WHAT THE TASK ASKS –
Pictures stay out of the output. Return exactly the lines below from the one with "R51N with target Asp43 and Met59." down to the one with "T104I with target", both included, and nothing more.

Source records –
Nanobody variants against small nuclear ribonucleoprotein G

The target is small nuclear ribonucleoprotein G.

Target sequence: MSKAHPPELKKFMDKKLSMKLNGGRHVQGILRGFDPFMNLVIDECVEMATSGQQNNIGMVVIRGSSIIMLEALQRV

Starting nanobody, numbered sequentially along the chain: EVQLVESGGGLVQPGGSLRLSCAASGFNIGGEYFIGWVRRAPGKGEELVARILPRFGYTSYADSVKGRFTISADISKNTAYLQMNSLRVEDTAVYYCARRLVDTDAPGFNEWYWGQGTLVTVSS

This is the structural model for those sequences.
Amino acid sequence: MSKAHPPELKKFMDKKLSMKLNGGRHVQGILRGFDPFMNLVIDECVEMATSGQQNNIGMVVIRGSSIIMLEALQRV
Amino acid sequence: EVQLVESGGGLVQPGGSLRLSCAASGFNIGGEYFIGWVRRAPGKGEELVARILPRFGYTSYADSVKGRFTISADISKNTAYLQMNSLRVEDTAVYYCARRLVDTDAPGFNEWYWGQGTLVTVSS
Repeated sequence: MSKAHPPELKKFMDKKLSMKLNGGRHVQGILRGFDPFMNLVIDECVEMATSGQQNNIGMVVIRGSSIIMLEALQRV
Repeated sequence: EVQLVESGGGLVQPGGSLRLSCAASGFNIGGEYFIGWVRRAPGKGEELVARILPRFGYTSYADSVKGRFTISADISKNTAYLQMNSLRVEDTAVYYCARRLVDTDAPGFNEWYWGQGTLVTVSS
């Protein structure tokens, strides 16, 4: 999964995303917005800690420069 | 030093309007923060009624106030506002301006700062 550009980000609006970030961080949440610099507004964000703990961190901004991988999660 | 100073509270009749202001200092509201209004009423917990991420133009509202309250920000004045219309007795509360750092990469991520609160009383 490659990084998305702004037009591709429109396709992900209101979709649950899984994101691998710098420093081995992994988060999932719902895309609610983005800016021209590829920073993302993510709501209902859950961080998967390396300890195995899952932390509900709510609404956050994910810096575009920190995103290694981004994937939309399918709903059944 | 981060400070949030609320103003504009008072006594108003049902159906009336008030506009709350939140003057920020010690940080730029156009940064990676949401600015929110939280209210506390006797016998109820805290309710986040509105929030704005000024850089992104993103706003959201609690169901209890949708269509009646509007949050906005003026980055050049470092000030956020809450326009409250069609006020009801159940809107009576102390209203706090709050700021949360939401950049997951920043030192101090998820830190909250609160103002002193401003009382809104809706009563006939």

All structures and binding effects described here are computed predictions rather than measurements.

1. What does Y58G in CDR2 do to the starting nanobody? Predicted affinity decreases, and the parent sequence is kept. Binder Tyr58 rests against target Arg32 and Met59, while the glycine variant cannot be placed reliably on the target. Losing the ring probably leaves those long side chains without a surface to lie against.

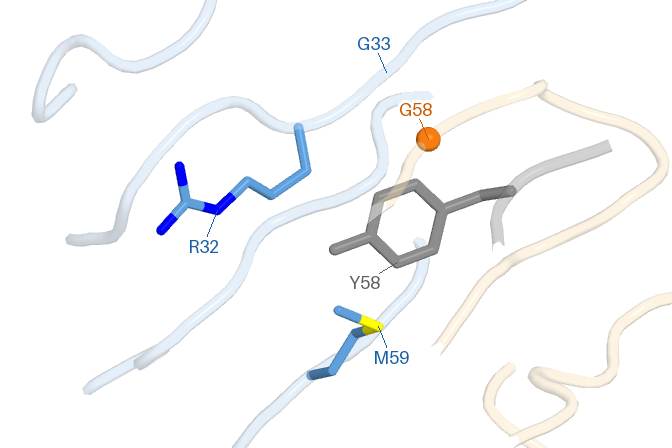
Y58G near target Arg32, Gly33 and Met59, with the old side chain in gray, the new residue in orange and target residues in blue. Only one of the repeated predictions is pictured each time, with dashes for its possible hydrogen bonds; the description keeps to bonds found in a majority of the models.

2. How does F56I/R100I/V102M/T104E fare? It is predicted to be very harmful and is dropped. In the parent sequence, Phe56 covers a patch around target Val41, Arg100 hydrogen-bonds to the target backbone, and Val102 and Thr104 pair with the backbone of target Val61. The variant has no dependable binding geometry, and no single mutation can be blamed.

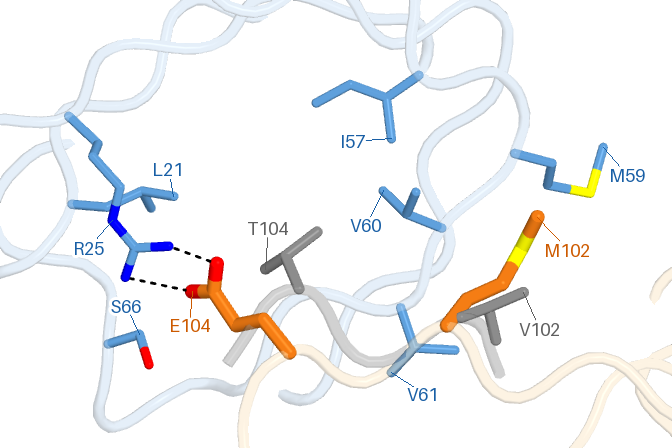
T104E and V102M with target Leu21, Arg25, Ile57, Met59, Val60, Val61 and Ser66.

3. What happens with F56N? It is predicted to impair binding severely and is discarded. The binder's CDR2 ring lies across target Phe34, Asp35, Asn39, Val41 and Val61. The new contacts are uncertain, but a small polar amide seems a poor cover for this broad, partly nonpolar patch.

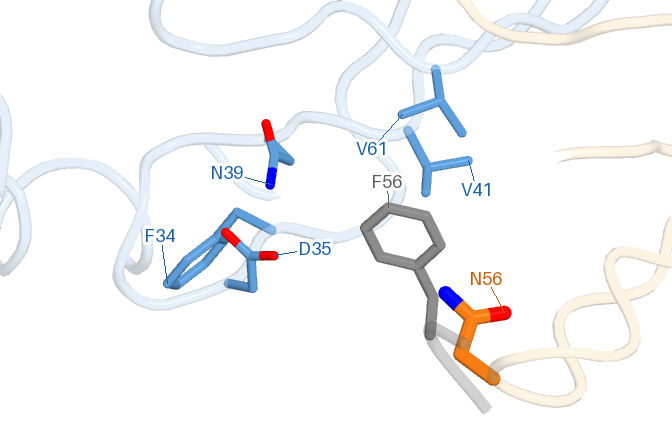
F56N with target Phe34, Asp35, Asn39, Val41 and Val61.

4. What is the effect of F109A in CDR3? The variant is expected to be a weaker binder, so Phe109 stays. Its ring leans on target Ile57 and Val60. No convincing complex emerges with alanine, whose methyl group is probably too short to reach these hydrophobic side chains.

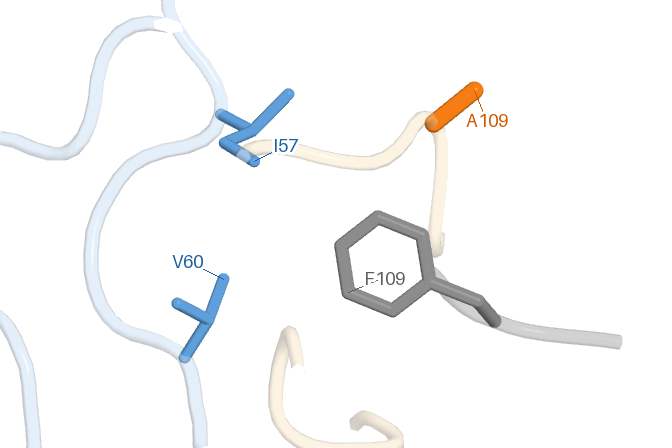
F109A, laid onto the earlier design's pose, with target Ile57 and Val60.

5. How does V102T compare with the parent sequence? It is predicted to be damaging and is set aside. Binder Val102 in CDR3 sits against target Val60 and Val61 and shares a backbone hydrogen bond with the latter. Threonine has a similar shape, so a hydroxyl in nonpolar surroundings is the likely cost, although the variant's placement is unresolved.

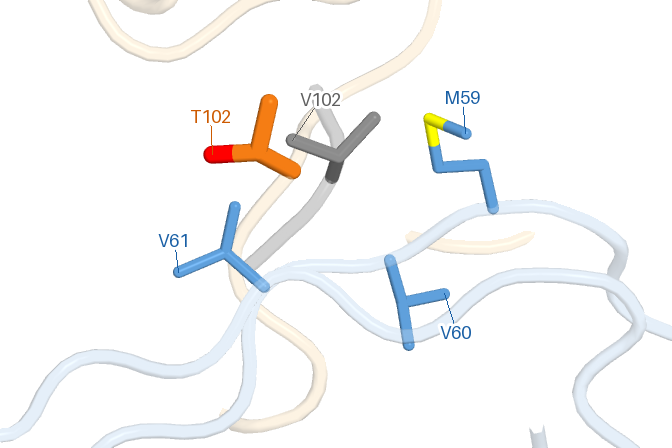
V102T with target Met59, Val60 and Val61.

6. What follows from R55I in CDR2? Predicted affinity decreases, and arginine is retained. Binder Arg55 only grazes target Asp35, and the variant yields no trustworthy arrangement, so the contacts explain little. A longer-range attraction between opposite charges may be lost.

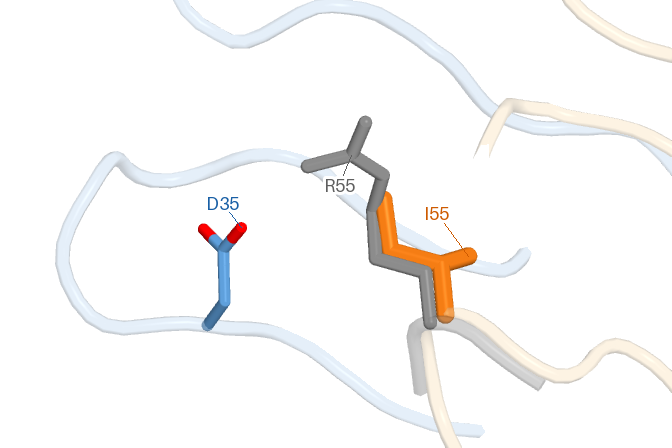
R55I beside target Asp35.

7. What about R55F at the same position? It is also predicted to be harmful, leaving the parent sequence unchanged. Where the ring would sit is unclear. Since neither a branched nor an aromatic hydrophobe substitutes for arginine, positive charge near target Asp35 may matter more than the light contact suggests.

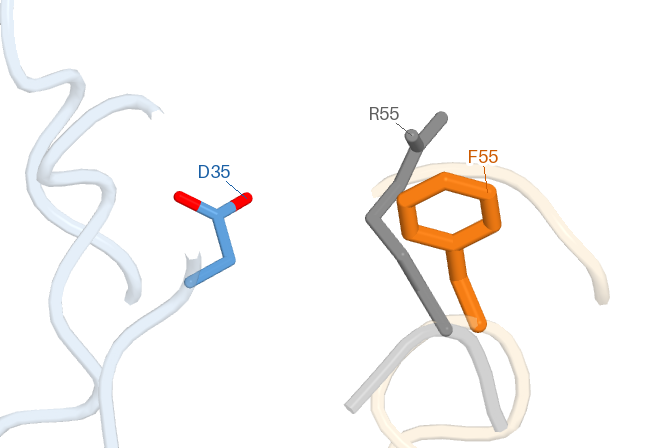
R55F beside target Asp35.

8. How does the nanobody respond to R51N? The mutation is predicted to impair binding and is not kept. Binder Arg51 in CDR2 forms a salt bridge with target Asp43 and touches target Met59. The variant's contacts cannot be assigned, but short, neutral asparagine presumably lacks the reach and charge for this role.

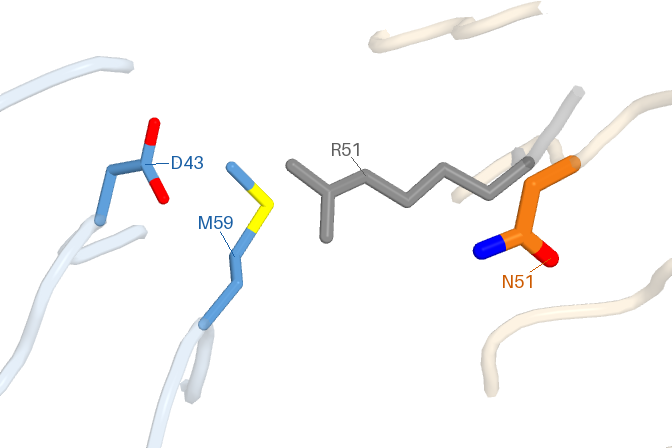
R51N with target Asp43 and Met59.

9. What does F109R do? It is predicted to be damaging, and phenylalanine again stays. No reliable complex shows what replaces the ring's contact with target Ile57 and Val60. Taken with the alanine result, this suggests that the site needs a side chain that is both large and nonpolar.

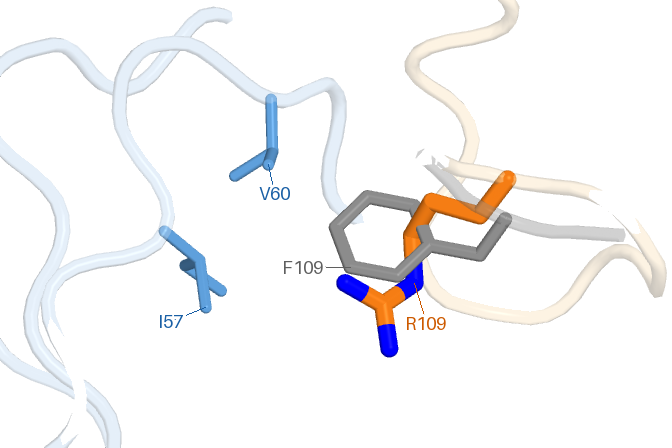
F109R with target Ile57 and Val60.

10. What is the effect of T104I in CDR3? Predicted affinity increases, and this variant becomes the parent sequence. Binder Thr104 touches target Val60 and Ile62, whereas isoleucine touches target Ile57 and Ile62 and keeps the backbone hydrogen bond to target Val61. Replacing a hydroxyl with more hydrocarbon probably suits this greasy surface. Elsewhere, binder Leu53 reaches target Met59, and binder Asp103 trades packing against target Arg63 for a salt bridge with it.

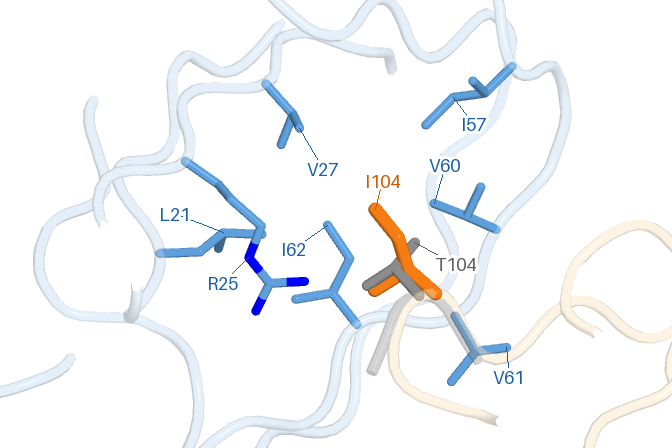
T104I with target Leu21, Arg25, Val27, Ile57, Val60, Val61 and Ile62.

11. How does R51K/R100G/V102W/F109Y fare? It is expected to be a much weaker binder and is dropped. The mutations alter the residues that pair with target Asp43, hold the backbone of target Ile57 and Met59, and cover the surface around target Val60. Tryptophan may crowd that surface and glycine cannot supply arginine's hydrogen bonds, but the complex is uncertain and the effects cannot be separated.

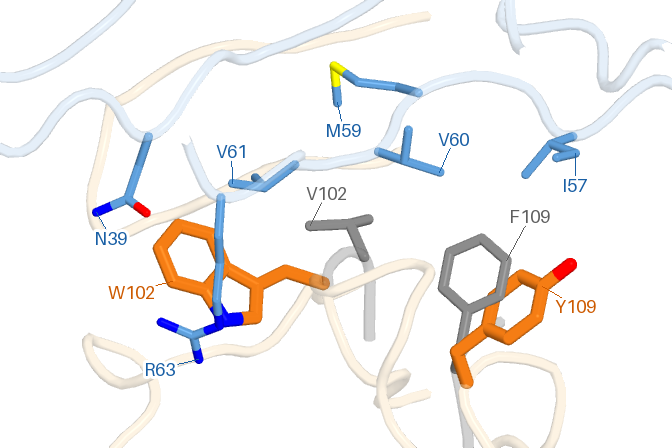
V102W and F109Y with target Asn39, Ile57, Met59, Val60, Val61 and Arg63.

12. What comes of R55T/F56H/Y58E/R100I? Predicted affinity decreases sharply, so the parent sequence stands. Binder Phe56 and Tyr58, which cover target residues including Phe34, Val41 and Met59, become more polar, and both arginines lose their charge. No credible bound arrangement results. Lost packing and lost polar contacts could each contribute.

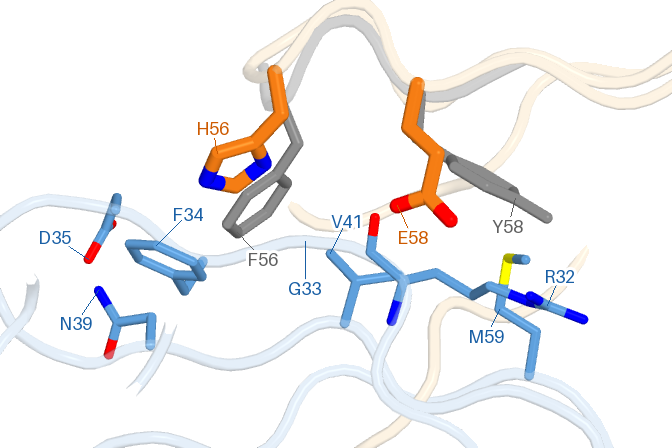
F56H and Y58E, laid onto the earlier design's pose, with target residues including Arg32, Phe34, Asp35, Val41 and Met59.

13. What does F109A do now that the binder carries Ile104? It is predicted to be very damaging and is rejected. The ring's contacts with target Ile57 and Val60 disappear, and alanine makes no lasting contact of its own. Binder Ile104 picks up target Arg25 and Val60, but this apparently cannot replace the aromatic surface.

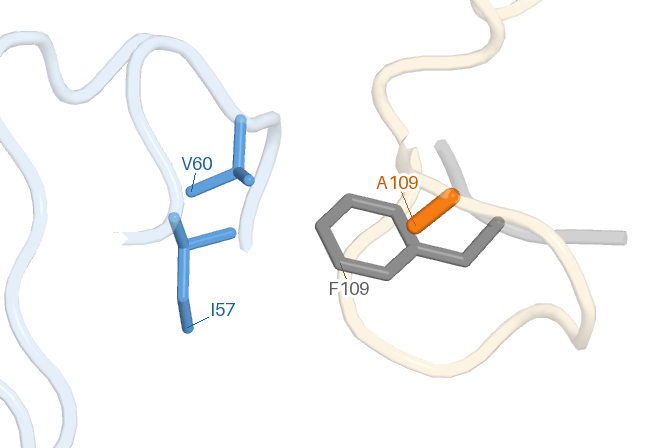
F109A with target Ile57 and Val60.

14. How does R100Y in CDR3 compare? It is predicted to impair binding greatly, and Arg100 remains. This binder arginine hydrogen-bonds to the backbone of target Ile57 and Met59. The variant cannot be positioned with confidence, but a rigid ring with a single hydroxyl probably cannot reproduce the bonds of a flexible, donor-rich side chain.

YOUR RESPONSE –
R51N with target Asp43 and Met59.

9. What does F109R do? It is predicted to be damaging, and phenylalanine again stays. No reliable complex shows what replaces the ring's contact with target Ile57 and Val60. Taken with the alanine result, this suggests that the site needs a side chain that is both large and nonpolar.

F109R with target Ile57 and Val60.

10. What is the effect of T104I in CDR3? Predicted affinity increases, and this variant becomes the parent sequence. Binder Thr104 touches target Val60 and Ile62, whereas isoleucine touches target Ile57 and Ile62 and keeps the backbone hydrogen bond to target Val61. Replacing a hydroxyl with more hydrocarbon probably suits this greasy surface. Elsewhere, binder Leu53 reaches target Met59, and binder Asp103 trades packing against target Arg63 for a salt bridge with it.

T104I with target Leu21, Arg25, Val27, Ile57, Val60, Val61 and Ile62.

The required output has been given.